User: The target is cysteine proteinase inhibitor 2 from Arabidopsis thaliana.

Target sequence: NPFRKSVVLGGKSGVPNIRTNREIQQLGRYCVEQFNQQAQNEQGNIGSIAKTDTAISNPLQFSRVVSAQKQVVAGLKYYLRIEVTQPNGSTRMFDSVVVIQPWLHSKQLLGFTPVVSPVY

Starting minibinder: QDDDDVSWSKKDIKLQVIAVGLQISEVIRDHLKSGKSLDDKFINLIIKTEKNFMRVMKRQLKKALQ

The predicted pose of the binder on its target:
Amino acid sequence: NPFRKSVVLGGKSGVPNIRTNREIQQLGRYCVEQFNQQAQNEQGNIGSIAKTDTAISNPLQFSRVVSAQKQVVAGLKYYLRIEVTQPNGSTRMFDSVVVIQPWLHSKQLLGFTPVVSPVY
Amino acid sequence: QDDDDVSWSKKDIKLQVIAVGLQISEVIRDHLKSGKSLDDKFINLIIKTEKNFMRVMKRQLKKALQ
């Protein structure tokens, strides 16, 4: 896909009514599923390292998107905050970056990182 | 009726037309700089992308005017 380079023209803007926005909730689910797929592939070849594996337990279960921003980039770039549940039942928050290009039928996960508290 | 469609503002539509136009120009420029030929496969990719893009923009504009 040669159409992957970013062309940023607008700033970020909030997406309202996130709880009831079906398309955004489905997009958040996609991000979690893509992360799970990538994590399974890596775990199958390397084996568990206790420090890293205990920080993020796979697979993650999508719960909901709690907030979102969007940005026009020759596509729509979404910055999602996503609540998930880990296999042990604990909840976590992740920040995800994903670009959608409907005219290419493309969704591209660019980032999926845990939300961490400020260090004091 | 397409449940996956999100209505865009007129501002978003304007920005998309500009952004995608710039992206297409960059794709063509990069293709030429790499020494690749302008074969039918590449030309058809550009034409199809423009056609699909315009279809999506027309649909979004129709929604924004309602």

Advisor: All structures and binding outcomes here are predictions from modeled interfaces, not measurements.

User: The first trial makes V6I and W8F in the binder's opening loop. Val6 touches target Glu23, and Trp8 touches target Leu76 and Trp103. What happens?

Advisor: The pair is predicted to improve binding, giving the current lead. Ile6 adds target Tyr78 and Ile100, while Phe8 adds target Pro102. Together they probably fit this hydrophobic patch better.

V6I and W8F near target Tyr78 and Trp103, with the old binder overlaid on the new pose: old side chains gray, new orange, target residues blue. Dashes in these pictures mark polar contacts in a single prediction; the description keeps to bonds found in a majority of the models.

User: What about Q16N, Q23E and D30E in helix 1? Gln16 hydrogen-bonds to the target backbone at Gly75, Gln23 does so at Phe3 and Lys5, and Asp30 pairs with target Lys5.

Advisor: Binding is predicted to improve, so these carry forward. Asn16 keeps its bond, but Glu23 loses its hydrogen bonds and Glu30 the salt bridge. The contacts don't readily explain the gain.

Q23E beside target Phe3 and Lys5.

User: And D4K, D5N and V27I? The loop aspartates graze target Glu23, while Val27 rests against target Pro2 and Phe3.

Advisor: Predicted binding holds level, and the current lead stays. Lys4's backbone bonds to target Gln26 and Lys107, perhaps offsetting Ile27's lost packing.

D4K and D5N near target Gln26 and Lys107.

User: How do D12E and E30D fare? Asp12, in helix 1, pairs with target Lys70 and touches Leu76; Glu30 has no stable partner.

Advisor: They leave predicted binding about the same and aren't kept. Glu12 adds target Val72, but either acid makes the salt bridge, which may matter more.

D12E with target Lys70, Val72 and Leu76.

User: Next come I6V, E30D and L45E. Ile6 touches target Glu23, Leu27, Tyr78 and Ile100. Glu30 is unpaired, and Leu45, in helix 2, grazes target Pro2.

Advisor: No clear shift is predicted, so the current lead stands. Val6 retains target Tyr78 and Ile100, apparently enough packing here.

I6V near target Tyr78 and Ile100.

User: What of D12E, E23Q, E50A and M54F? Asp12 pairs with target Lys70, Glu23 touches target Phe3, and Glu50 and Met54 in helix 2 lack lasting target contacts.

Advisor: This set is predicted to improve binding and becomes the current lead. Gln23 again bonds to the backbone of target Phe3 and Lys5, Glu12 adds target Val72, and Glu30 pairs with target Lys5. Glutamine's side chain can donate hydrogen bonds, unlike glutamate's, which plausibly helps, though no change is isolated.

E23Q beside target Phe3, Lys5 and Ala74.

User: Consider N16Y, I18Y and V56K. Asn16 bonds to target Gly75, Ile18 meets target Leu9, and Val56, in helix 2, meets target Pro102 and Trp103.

...

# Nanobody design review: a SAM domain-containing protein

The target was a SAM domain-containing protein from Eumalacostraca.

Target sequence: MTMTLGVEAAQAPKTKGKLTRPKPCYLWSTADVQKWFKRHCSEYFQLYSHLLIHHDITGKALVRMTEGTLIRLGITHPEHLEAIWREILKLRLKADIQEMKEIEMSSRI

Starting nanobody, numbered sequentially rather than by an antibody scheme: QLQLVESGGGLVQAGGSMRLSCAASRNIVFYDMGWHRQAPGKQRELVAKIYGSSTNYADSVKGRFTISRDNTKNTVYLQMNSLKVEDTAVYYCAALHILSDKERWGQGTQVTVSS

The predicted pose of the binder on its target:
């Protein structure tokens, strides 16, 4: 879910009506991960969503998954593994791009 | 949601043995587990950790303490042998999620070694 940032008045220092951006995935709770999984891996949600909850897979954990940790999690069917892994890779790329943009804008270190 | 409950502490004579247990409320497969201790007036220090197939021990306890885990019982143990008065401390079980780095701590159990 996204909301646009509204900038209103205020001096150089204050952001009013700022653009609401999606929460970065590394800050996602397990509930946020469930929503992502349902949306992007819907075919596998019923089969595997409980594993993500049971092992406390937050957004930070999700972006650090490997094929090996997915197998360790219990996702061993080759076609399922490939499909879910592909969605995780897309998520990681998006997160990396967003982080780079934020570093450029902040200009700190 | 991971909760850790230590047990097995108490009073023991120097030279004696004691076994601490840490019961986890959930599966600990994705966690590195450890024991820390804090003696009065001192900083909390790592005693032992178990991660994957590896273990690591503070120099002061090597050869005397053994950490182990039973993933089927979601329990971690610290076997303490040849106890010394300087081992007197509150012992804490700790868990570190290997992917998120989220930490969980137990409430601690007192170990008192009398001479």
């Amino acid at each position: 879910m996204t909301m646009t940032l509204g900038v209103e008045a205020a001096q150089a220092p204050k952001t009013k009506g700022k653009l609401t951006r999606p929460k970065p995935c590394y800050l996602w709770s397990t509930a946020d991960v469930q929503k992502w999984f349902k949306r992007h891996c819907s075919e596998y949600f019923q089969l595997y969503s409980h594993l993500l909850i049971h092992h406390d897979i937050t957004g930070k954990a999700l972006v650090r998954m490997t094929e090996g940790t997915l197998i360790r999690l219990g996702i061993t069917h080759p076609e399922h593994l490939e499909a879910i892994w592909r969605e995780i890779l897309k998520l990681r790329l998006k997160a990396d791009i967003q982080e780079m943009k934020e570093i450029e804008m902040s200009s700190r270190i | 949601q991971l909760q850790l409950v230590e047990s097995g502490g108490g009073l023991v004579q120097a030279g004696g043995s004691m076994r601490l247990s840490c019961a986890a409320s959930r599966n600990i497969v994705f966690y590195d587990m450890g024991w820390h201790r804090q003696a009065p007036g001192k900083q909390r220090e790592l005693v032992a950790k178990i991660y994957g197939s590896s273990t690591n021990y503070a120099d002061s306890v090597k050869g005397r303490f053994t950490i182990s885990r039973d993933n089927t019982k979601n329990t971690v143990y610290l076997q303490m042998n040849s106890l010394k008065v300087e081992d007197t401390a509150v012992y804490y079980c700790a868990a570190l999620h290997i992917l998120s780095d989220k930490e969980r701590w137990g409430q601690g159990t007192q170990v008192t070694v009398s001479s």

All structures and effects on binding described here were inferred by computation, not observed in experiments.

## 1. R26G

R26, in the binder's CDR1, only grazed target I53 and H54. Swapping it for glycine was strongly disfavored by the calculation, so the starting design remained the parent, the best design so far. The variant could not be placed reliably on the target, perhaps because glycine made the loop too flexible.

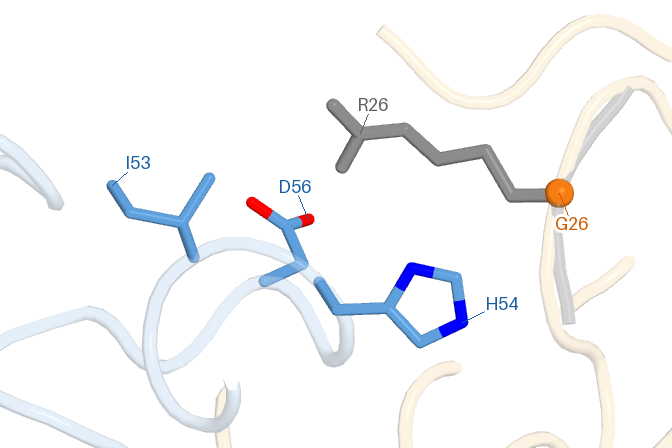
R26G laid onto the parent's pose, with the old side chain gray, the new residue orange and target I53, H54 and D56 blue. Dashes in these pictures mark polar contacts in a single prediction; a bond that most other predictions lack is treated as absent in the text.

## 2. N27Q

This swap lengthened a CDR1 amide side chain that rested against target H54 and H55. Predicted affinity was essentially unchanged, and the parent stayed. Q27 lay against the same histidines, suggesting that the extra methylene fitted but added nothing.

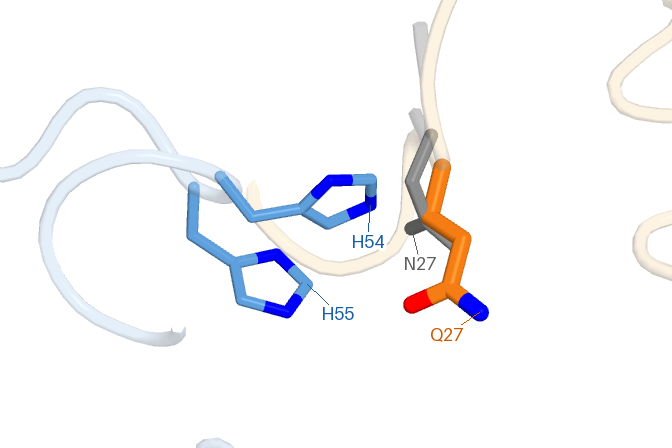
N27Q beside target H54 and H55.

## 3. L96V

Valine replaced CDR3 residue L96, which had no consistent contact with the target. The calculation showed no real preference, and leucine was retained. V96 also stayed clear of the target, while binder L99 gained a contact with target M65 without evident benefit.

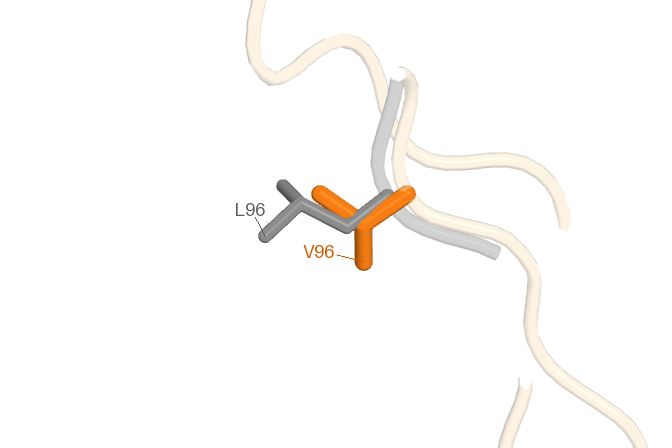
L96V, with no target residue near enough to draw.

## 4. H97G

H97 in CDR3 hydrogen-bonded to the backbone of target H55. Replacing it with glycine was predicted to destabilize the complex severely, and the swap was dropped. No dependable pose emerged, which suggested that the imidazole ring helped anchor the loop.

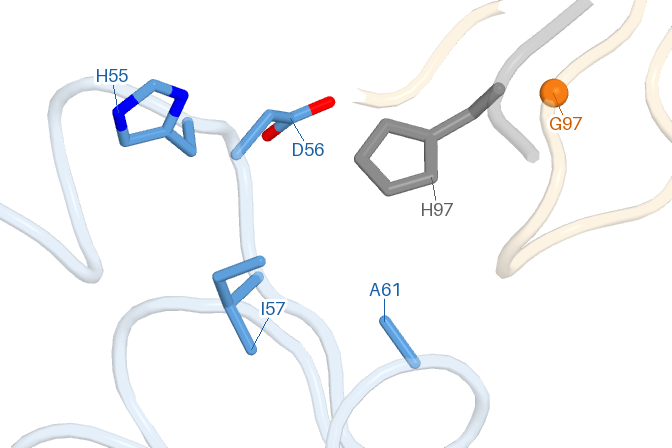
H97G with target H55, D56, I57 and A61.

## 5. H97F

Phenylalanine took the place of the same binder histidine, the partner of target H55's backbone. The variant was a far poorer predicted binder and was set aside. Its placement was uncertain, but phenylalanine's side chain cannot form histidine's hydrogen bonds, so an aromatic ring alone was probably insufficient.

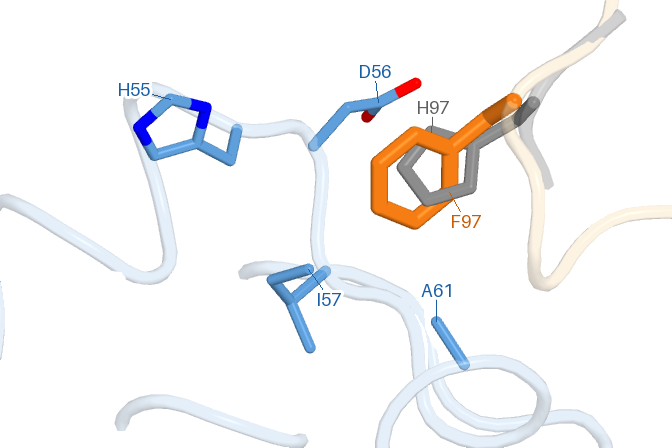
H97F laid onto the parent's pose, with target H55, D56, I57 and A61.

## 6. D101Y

==

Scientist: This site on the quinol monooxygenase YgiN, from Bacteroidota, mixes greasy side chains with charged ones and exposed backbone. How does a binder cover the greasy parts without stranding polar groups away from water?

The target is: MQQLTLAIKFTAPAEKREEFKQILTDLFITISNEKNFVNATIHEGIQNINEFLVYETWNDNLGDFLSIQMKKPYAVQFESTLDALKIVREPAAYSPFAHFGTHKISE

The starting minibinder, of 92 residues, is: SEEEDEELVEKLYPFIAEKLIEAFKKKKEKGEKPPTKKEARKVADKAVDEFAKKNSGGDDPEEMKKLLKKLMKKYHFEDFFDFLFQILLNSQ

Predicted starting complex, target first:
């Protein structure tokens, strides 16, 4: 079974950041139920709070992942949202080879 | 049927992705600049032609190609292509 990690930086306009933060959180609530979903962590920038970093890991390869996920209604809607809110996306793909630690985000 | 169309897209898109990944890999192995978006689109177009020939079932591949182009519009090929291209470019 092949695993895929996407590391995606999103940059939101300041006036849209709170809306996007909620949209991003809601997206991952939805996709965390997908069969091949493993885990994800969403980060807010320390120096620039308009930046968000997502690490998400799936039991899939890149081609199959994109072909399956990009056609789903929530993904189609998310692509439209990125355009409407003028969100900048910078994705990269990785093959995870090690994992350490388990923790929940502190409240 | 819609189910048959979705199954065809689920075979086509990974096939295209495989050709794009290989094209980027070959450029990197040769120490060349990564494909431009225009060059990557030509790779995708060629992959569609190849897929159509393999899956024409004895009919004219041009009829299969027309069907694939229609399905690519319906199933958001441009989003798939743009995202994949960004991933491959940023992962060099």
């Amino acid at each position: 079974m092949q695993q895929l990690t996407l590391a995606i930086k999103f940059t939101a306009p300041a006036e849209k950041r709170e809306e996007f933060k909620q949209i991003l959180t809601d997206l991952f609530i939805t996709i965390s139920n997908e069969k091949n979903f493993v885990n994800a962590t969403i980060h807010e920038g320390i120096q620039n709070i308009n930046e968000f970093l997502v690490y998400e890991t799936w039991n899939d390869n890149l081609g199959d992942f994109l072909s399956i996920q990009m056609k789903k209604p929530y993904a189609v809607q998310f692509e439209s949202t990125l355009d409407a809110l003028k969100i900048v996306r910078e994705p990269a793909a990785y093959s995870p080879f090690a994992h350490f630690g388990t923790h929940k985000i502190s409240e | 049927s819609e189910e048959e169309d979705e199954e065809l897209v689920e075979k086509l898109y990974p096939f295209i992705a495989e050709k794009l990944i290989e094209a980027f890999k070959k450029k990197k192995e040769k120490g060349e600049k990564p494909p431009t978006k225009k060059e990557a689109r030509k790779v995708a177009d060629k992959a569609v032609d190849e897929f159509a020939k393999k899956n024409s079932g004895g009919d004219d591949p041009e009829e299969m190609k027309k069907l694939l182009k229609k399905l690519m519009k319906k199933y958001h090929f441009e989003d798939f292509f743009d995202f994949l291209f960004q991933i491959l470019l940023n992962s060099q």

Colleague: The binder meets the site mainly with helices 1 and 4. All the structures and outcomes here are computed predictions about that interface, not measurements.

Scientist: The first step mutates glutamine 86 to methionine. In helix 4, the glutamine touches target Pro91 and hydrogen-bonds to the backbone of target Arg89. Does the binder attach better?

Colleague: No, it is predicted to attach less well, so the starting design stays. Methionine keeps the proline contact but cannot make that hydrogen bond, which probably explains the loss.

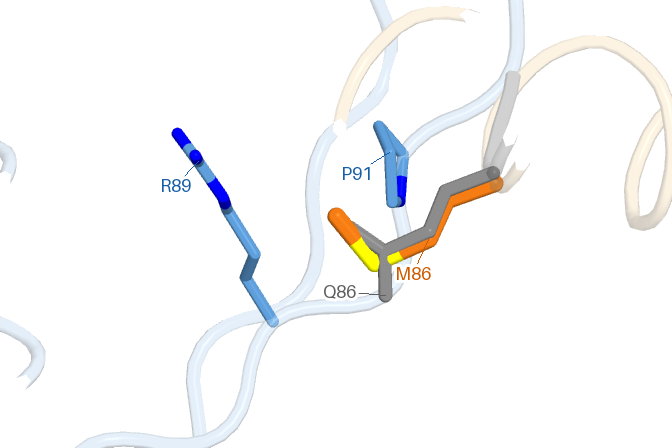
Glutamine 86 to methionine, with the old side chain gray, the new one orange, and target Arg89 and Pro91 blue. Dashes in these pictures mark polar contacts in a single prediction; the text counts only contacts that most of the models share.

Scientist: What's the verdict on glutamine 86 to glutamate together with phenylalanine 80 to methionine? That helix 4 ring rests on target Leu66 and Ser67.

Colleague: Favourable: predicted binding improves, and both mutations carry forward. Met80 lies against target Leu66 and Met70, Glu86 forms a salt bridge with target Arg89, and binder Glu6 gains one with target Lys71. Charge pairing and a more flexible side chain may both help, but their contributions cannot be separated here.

> _Your objective_: Look through the entries above, find each line containing "onto", and copy it.

> _Exercise response_:
R26G laid onto the parent's pose, with the old side chain gray, the new residue orange and target I53, H54 and D56 blue. Dashes in these pictures mark polar contacts in a single prediction; a bond that most other predictions lack is treated as absent in the text.
H97F laid onto the parent's pose, with target H55, D56, I57 and A61.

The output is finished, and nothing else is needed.